From: "Joseph C T  - NPD, Chennai" <[EMAIL PROTECTED]>

I see that http://www.hcltech.com contains only a Flash animation,
with no alternative for browsers that do not support Flash.  That's
not a good example of compatibility.

         Is there any chance for a scenario like this
         UA1->P1->P2->P3->UA3 ,where P1 and P2 are in the same domain
         and use same realm.

      Yes, such a scenario could easily happen.  The first request will
      cause a 407 at P1.  The UAC will provide an authorization based on
      P1's challenge and re-send the request.  The second request will pass
      P1 and cause a 407 at P2 (assuming that P2 requires a separate nonce).
      That 407 will be returned to the UAC, which will construct a second
      authorization based on the second 407.  The third request will have
      both authorizations, it will pass P1 and P2 and arrive at UA3.

      This is a direct consequence of the rules in RFC 3261.

BTW, it would help if you indented your quoted material, as has been
the standard on the Internet since 1980 or earlier.  The "[Joseph]"
flags do not make your contribution stand out well.
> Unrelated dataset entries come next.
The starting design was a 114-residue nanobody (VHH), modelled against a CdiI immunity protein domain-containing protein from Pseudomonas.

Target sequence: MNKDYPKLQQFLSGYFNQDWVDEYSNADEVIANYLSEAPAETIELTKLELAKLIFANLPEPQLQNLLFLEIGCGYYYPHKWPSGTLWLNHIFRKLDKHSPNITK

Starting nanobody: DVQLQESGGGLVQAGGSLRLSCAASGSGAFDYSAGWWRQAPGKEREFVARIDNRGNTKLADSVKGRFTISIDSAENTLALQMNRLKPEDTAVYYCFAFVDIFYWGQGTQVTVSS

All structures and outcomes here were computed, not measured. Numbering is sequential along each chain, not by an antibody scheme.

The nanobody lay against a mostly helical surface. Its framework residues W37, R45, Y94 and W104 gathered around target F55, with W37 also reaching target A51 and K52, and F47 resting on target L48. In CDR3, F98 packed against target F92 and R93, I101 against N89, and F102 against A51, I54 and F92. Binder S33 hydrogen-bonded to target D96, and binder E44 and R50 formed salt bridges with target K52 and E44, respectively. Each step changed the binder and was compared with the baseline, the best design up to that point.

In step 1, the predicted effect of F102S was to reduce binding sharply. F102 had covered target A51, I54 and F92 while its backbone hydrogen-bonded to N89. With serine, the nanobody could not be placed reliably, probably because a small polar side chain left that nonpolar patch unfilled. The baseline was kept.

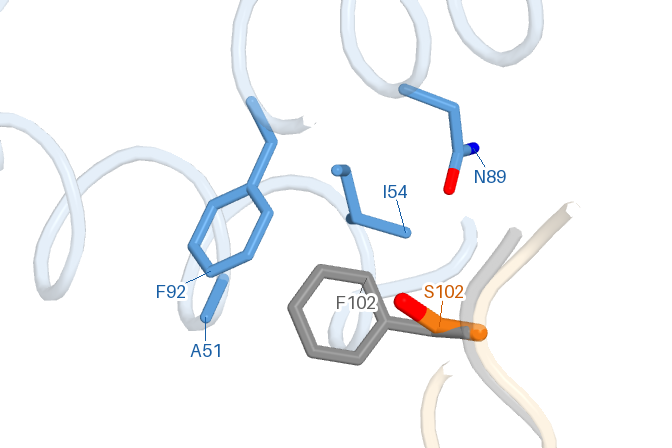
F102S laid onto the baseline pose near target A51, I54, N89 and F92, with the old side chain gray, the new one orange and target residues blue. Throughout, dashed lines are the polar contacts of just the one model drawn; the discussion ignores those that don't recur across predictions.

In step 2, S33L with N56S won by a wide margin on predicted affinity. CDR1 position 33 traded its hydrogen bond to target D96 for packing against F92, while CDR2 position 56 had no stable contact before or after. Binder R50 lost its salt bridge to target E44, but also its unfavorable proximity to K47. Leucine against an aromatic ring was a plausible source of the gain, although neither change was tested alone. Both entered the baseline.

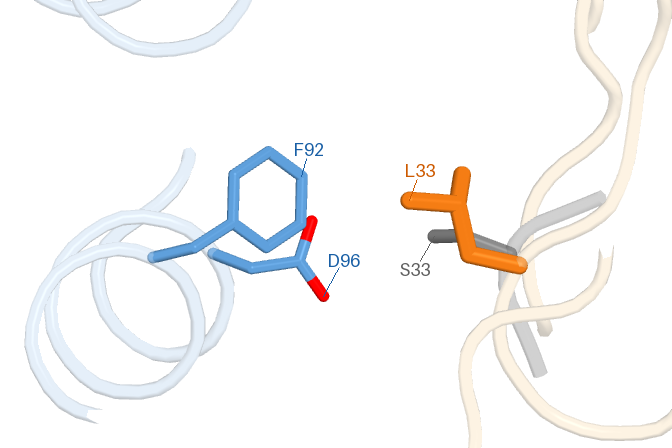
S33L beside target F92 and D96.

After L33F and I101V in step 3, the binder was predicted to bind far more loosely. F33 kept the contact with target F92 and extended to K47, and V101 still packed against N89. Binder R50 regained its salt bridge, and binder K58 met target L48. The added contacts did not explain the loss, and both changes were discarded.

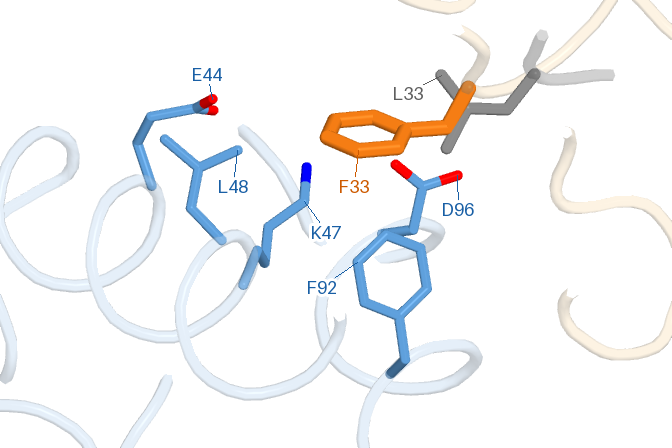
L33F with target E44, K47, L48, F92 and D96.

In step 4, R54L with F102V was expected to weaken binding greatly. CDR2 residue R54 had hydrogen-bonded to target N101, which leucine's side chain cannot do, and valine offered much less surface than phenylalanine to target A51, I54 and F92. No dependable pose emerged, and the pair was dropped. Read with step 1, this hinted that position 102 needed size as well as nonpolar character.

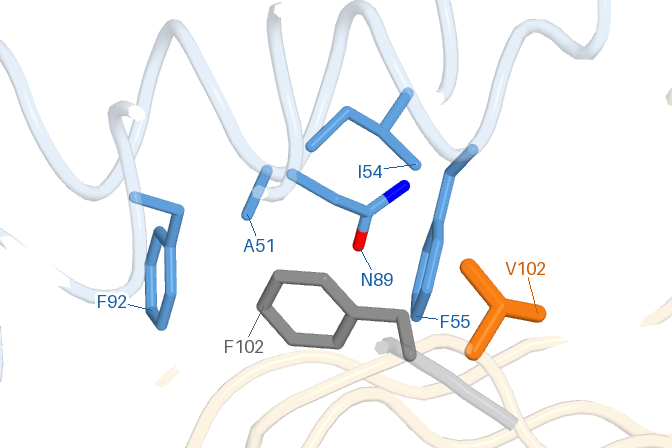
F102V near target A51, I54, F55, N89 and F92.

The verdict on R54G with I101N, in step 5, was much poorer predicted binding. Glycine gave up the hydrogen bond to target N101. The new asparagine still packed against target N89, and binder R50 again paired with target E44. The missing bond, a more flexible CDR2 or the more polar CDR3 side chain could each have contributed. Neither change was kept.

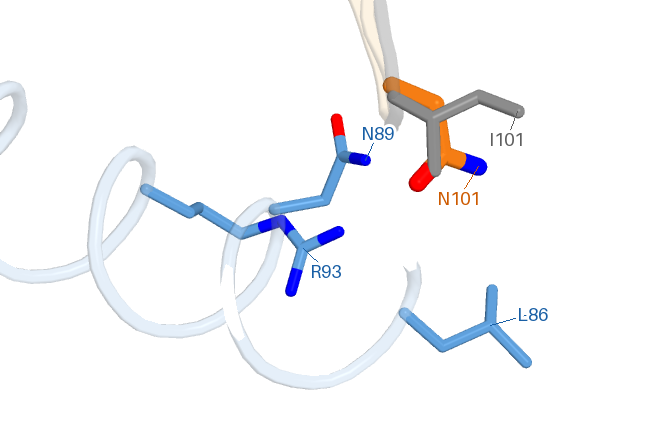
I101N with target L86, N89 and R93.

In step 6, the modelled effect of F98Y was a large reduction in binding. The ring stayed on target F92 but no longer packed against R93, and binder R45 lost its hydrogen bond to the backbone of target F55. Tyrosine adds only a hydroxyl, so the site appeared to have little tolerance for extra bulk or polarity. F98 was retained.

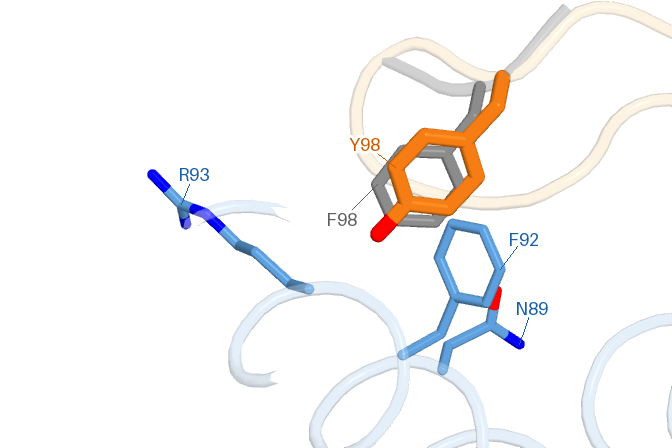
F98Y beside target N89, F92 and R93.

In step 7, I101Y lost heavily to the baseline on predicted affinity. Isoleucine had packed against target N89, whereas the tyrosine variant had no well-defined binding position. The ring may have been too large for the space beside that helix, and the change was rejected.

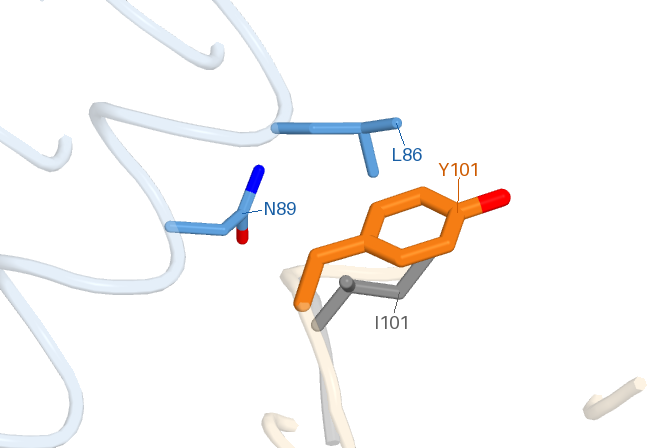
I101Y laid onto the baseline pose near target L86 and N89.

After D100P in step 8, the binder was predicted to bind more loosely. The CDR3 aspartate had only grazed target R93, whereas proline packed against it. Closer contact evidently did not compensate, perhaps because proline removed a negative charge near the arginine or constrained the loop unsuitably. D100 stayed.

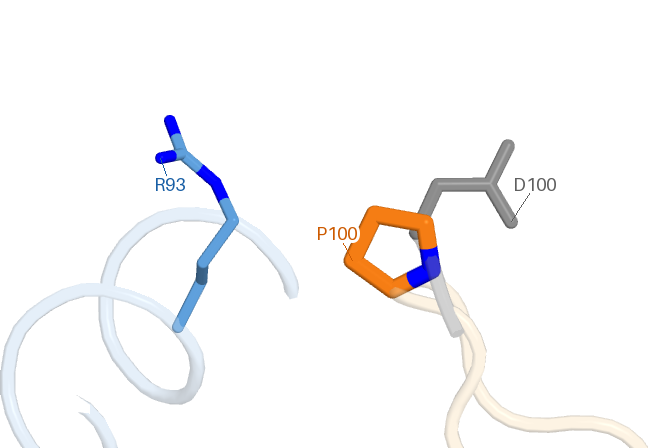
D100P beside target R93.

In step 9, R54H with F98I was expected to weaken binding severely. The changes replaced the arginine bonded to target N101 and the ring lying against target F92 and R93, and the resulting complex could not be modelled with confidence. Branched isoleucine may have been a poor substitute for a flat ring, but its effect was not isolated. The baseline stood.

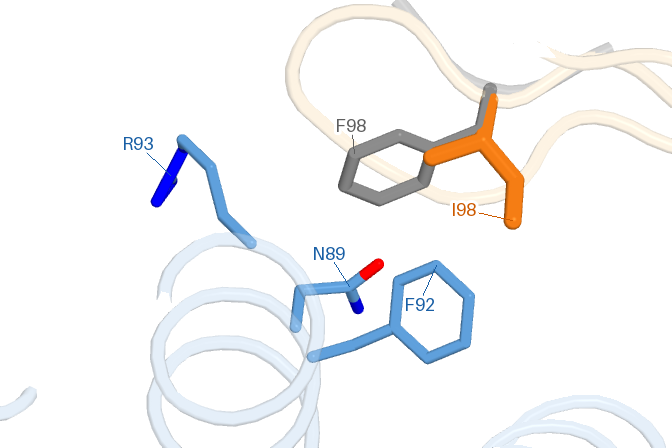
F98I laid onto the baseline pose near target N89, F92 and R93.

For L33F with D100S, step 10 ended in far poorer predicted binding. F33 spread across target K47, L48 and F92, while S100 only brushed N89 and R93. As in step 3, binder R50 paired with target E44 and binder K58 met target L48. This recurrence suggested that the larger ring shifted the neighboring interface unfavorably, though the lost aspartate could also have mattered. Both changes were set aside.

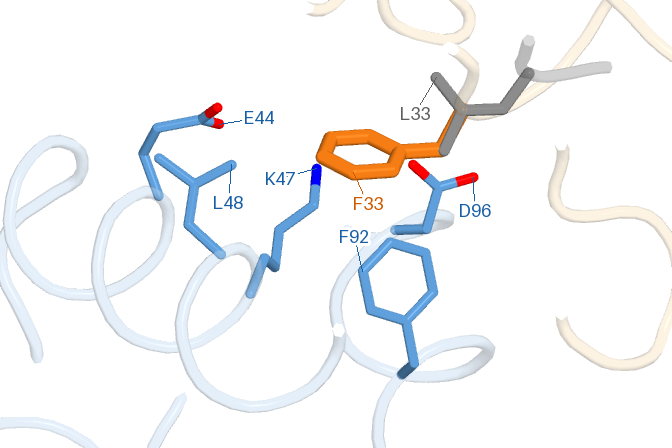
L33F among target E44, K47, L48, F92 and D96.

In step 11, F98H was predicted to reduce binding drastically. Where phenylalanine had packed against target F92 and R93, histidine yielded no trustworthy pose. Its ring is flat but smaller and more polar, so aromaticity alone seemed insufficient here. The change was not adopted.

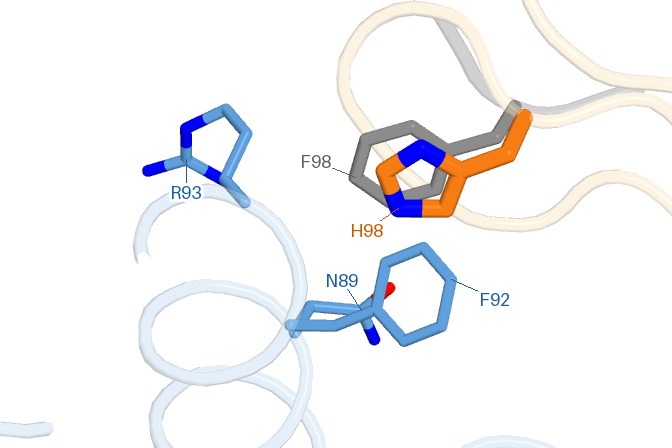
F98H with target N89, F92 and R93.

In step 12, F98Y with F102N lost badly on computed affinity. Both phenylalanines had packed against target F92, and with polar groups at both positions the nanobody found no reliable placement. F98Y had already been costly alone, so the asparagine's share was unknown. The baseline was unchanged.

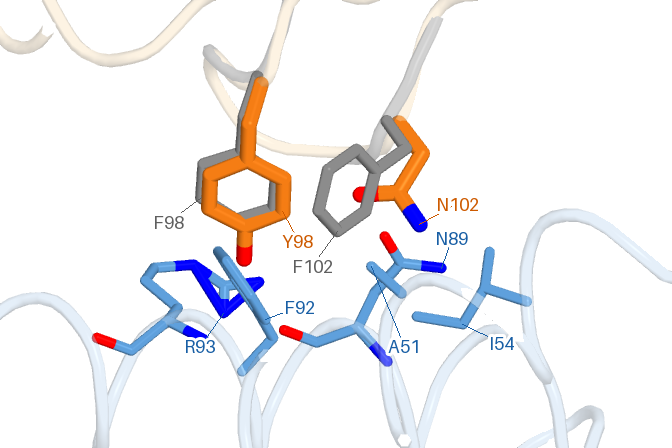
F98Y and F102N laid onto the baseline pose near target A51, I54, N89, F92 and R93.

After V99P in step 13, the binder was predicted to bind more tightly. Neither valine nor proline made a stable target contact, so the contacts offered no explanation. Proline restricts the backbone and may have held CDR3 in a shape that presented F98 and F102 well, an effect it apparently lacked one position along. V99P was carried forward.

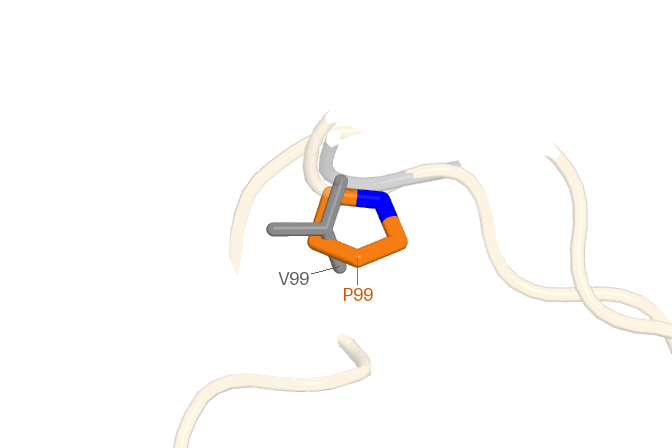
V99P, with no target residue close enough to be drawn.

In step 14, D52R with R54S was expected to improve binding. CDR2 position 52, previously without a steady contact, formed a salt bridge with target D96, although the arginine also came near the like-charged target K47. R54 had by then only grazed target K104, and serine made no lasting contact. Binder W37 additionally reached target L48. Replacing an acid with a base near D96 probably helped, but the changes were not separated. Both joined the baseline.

   [Joseph] After P1 forwards the first 407 it removes it own authorization
   header from the request.When this reaches at P2 then again P2 will request
   for authentication.This 407 is again given to the UAC through P1.This time
   the UAC sees this as a failure of credentials for the prevoius request and
   sends again to the user to key in the username and password.This willl agin
   the request with one authorization header.Now again while passing through P1
   it strips the authorization header from the request.Will this not create a
   loop?

No, because you're not analyzing the situation correctly.  The *third*
request (described above) will have *two* Authorization headers, one
carrying the nonce given by P1, and one carrying the nonce given by
P2.  P1 may remove the first Authorization (though it really
shouldn't, as doing so can do no good and causes harm in some
scenarios), but it should never remove the second Authorization (as it
is not directed toward P1, as P1 can easily verify).  The second
Authorization reaches P2, and allows the request to pass P2.